= Thomas Bassendyne =

Thomas Bassendyne (died 1577), also Bassandyne or Bassinden, was the printer of the earliest translation of the New Testament published in Scotland.

==Background==
Bassendyne was trained in Antwerp, Paris and Leiden, returning to Scotland in 1558.

Bassendyne carried on the business of a printer, conjointly with that of bookbinder and bookseller, at Nether Bow, Edinburgh. There is a tradition that he at one time occupied the house still pointed out as that of John Knox, and support was claimed for the tradition from the fact that Society Close in the neighbourhood was formerly called Bassendyne's Close. This, however, is sufficiently accounted for by the fact that Bassendyne occupied a tenement at the Nether Bow on the south side of the High Street, nearly opposite Knox's house.

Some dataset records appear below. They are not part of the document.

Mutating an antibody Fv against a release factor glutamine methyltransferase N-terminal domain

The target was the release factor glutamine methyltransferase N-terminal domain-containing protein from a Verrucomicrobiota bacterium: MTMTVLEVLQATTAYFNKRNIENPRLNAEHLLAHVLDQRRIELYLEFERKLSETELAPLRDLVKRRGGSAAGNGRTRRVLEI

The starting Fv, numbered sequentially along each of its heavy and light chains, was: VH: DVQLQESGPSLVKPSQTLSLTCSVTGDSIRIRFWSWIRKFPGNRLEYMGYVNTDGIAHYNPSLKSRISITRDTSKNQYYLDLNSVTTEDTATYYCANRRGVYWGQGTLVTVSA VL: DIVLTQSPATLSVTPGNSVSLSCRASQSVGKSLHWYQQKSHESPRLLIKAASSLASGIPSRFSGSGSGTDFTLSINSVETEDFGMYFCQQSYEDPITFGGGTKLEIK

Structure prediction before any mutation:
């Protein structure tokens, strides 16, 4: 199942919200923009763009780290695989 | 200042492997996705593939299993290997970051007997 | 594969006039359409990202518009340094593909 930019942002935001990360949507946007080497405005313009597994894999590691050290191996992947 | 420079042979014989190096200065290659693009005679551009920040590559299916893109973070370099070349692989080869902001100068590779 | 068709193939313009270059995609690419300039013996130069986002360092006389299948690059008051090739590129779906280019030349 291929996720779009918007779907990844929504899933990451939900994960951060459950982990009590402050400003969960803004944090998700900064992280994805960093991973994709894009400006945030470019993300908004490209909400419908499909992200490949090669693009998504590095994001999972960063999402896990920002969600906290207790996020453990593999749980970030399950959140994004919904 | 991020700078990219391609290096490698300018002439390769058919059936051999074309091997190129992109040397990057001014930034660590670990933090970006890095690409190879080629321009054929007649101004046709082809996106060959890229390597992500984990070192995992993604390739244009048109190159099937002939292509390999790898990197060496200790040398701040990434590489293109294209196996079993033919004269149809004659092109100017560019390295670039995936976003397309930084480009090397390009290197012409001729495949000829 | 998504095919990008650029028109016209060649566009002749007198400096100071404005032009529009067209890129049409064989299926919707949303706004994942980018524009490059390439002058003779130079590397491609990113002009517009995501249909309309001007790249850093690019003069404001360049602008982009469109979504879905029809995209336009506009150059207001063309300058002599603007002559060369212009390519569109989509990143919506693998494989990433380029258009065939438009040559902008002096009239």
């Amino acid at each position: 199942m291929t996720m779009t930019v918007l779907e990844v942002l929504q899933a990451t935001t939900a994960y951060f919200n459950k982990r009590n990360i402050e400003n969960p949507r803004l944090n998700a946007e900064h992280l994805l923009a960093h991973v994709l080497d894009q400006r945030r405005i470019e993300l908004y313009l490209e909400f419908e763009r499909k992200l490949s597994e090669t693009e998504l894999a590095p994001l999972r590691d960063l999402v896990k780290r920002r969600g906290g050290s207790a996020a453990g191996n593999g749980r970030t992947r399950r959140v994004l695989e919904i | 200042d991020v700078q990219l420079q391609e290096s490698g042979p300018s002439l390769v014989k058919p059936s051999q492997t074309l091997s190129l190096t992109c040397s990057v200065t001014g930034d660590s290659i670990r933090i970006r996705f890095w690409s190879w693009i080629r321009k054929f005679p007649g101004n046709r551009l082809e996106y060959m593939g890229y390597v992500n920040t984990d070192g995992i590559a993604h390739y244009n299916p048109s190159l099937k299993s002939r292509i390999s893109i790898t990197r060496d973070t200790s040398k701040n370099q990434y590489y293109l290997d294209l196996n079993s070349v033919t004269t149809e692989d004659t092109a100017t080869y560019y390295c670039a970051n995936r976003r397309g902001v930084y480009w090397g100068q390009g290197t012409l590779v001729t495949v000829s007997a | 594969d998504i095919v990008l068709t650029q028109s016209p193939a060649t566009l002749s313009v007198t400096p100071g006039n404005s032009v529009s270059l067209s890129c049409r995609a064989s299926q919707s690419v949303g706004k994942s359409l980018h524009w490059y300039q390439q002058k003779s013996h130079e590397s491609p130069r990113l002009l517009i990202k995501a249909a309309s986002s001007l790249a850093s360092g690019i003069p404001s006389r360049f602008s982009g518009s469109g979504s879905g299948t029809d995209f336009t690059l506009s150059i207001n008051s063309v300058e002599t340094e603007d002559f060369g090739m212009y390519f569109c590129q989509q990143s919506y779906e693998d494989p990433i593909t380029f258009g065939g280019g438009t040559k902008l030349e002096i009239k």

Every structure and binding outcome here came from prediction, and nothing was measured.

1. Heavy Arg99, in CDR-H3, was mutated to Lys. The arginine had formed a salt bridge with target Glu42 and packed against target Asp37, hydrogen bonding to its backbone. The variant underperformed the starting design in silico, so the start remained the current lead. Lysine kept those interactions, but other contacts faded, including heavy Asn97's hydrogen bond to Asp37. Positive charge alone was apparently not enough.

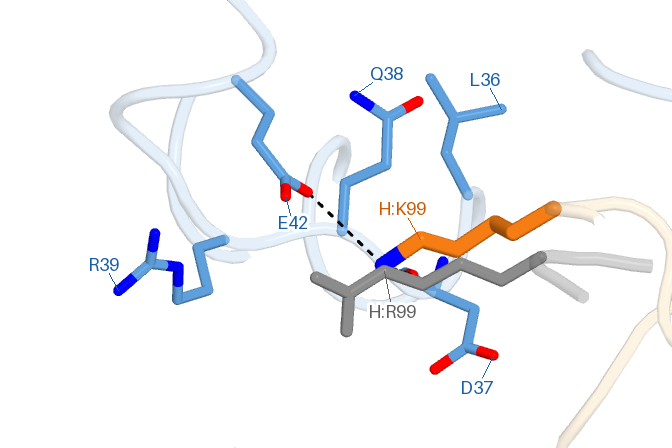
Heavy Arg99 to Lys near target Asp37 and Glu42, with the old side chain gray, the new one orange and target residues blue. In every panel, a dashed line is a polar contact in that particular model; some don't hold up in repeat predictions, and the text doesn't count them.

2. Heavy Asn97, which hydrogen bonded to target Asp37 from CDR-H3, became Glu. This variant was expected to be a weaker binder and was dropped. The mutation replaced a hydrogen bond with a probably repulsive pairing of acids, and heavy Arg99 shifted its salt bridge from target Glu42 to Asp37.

The exact site of the building is placed beyond doubt by the evidence of George Dalgleish in reference to the murder of Darnley: "efter they enterit within the [Nether Bow] Port, thai zeid up abone Bassyntine's house, on the south side of the gait". The tall narrow tenement which now occupies this site is of later date than the time of Bassendyne, although some of the rooms in the back part may have been occupied by him. In 1568 Bassendyne was enjoined by the general assembly of the ‘kirk’ to call in two books printed by him: 'The Fall of the Roman Kirk,’ in which the king is called 'supreme head of the primitive kirk,’ and a 'Psalme Booke,’ with a 'bawdy song,’ 'Welcome Fortune,’ &c., printed at the end of it.

==King's Printer==
It would seem that Bassendyne held the office of king's printer, for in 1573 he printed 'The King's Majesty's Proclamation beiring the verie occasion of the present incumming of the English forces, with his hienes commandement for their gude treatment and friendly usage.' In 1574, while 'dwelland at the Nether Bow,’ he printed his beautiful edition of the works of Sir David Lindsay, 'newly correctit and vindicated from the former errours.' Along with Alexander Arbuthnot, merchant of Edinburgh, he, in March 1575, presented to the assembly certain articles for the printing of an English bible. The license to print was obtained from the privy council in July following, an obligation being entered into to have the book ready within nine months.

That Bassendyne alone had the practical charge of the printing is evident from an order of the privy council, ordaining him to fulfil his agreement with a compositor he had brought from Flanders, in which he is styled 'maister of the said werk'; and another enjoining him to deliver to Arbuthnot 'with all possible diligence the werk of the Bybill ellis printed'. It was therefore probably owing to undue dilatoriness on the part of Bassendyne that the complete Bible was not published till 1579. The New Testament, with his name alone as the printer, appeared in 1576.

==Family and Passing==
Bassendyne died 3 October 1577, before the work was completed. Among the debts mentioned as owing him in his will is a sum of 400l. from Arbuthnot. From the list of his stock given in his will it would appear that he carried on a very extensive bookselling business. He was married to Katherine Norvell, who afterwards married Robert Smith, bookseller, and died in 1593. He had no sons, but in his widow's will a daughter, Alesoun Bassendyne, is mentioned.